What you should do: The following data has a line with "I57→L/Y59→D is overlaid" and a line with "Y59→D is shown with target V30, Y39 and T41.". Write out exactly those lines and all the lines between them.

Stored data
▶

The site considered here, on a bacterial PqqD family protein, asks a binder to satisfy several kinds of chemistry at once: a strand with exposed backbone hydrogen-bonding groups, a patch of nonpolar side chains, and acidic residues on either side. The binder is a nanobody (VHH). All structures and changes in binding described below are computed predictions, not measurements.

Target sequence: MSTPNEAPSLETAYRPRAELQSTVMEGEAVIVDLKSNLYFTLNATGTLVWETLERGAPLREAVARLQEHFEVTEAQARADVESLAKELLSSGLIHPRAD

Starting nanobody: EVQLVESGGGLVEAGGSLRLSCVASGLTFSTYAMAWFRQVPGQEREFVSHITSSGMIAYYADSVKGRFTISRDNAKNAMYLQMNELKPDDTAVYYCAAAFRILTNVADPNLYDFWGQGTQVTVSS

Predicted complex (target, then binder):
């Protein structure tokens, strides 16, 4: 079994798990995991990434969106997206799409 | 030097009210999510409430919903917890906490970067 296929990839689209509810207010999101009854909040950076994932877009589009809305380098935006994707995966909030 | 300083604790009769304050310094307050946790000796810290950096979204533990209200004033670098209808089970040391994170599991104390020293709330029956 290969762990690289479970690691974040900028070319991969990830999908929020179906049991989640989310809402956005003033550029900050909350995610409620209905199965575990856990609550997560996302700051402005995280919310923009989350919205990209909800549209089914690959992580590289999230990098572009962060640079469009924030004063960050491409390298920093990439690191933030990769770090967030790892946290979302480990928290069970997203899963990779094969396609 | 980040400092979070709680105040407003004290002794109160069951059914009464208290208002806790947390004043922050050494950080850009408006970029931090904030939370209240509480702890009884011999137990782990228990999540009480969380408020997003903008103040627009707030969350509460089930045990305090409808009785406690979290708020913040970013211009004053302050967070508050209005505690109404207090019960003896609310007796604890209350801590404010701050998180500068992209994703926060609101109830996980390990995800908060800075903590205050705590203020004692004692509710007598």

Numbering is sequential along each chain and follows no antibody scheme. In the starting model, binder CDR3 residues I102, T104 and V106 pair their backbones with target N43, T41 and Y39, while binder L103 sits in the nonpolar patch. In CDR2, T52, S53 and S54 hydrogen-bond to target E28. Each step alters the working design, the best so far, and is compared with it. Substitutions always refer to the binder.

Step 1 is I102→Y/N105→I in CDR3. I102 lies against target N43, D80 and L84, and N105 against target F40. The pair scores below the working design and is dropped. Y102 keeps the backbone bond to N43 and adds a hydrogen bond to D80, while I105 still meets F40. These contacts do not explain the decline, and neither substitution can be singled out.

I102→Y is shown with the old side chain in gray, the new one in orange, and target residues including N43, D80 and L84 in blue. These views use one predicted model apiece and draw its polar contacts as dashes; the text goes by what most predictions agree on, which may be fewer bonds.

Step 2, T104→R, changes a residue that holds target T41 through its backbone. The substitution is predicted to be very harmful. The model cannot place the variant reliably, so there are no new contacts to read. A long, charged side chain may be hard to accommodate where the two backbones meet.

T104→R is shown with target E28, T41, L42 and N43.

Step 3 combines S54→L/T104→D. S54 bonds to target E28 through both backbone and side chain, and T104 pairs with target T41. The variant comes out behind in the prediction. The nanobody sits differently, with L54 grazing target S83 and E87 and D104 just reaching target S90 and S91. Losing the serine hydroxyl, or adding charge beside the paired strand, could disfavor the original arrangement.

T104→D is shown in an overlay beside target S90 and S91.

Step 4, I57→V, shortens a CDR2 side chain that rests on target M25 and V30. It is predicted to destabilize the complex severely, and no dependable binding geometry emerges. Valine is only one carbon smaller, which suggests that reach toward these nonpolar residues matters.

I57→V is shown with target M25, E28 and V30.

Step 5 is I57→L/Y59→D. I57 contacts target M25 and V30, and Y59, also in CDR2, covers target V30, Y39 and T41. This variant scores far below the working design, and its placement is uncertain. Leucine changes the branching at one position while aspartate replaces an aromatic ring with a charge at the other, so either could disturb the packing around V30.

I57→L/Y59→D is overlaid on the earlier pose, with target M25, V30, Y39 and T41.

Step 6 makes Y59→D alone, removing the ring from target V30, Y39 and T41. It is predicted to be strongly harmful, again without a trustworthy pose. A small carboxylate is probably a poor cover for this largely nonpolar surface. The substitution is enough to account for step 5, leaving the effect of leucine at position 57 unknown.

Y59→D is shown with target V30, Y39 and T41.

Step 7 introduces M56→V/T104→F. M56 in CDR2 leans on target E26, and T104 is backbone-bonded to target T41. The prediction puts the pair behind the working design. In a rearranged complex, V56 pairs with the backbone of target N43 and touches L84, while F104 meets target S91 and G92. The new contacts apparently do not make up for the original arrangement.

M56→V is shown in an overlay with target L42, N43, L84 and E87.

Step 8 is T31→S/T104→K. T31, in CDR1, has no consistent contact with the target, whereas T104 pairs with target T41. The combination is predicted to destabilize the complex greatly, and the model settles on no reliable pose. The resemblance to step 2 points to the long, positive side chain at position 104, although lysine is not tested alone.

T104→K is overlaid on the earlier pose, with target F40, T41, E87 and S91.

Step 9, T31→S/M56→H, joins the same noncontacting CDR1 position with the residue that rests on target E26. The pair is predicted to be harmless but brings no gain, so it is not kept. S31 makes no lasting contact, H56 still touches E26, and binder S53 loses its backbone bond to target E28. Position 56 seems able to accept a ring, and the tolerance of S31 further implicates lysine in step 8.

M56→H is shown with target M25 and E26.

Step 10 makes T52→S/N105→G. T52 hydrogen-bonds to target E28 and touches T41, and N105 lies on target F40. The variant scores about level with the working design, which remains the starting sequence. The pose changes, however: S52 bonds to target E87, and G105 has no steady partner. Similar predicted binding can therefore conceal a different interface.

◀

Response for this exercise:
I57→L/Y59→D is overlaid on the earlier pose, with target M25, V30, Y39 and T41.

Step 6 makes Y59→D alone, removing the ring from target V30, Y39 and T41. It is predicted to be strongly harmful, again without a trustworthy pose. A small carboxylate is probably a poor cover for this largely nonpolar surface. The substitution is enough to account for step 5, leaving the effect of leucine at position 57 unknown.

Y59→D is shown with target V30, Y39 and T41.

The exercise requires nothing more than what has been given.